**Exercise description:**
Search the listing for the word "removes" and copy every line where it turns up.

**Task inputs:**
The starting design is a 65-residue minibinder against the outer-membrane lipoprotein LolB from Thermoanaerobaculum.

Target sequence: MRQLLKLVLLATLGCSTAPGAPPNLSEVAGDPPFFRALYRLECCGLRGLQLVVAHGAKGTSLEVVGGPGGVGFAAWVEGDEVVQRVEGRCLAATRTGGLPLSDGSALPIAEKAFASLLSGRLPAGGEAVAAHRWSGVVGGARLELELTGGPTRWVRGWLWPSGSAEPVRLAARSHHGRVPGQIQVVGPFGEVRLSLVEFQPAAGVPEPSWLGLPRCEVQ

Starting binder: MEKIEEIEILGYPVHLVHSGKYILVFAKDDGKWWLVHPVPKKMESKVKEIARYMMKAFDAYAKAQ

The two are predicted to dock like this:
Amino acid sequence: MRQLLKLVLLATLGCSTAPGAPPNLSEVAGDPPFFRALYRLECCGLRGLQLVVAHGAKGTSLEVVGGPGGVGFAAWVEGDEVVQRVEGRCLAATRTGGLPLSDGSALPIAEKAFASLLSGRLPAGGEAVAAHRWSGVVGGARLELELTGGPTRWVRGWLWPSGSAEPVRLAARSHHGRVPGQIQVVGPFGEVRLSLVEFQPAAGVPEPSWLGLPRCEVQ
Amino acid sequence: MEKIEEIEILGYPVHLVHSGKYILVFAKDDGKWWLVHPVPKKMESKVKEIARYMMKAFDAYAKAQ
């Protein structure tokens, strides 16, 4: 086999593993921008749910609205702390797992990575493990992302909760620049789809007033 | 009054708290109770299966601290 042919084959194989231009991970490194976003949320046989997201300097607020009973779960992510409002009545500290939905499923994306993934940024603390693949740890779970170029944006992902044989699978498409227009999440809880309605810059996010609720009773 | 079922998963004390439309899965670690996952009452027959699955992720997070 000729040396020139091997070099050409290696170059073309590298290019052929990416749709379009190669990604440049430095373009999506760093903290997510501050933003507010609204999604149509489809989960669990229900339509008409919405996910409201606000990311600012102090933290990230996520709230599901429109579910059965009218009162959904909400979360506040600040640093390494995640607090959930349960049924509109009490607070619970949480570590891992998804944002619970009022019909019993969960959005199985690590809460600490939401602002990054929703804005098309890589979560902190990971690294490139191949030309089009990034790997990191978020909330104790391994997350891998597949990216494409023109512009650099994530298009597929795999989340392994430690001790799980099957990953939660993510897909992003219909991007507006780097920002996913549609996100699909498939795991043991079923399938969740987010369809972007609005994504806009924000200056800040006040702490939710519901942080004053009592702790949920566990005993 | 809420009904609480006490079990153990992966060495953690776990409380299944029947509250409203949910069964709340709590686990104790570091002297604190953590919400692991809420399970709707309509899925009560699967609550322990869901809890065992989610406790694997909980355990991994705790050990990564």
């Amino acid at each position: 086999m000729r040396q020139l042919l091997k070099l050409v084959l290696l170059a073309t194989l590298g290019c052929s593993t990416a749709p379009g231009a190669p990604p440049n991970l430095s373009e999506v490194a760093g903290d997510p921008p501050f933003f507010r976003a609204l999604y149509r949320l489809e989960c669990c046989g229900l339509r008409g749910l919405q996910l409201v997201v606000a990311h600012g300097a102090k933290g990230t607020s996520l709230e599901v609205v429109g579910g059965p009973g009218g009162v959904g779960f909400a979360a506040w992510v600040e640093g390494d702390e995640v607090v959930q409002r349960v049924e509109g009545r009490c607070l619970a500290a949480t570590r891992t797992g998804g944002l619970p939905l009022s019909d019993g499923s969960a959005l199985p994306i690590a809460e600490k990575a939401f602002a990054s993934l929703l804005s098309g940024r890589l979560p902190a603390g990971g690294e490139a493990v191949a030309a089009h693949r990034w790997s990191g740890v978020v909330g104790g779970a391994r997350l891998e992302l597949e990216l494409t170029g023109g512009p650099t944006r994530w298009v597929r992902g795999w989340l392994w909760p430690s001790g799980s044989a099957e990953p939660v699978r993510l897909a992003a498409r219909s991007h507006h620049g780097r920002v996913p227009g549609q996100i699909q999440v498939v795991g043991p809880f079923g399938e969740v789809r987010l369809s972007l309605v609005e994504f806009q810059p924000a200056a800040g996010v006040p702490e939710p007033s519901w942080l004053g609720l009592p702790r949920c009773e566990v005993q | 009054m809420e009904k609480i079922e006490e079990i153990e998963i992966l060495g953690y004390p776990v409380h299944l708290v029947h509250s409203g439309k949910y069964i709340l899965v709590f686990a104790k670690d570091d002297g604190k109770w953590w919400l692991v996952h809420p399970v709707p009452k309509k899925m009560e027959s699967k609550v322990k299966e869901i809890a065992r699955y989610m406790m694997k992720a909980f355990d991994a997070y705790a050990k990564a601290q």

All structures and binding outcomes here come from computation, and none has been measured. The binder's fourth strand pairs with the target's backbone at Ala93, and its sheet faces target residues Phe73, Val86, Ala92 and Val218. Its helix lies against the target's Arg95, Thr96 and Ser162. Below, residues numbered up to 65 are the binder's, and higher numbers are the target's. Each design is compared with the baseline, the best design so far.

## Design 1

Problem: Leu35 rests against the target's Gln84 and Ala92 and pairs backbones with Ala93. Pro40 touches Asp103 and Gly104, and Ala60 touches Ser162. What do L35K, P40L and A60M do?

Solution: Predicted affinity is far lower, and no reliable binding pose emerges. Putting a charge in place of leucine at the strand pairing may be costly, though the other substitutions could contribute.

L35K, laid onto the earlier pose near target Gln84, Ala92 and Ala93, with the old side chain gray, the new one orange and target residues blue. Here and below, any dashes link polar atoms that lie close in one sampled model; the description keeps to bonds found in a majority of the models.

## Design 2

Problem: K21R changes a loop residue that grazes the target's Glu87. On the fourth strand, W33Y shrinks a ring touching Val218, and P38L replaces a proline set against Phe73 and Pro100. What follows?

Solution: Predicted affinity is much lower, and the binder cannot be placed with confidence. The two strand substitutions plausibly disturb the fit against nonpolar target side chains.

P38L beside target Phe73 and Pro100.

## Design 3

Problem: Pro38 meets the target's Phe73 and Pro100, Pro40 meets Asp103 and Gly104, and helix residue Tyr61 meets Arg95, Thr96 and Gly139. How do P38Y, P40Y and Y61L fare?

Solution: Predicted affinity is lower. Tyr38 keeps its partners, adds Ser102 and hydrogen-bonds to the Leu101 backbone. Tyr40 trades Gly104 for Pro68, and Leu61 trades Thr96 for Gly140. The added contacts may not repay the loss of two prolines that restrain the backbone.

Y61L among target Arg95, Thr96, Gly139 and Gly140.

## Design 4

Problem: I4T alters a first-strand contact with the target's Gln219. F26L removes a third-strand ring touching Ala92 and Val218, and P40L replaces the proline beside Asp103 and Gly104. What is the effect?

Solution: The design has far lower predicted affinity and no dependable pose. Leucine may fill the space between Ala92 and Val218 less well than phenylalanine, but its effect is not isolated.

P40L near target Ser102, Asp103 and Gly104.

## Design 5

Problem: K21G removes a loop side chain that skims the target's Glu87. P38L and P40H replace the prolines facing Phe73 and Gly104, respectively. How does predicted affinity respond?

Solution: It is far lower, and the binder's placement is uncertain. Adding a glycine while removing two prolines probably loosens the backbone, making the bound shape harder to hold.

**Completed task:**
Problem: I4T alters a first-strand contact with the target's Gln219. F26L removes a third-strand ring touching Ala92 and Val218, and P40L replaces the proline beside Asp103 and Gly104. What is the effect?
Problem: K21G removes a loop side chain that skims the target's Glu87. P38L and P40H replace the prolines facing Phe73 and Gly104, respectively. How does predicted affinity respond?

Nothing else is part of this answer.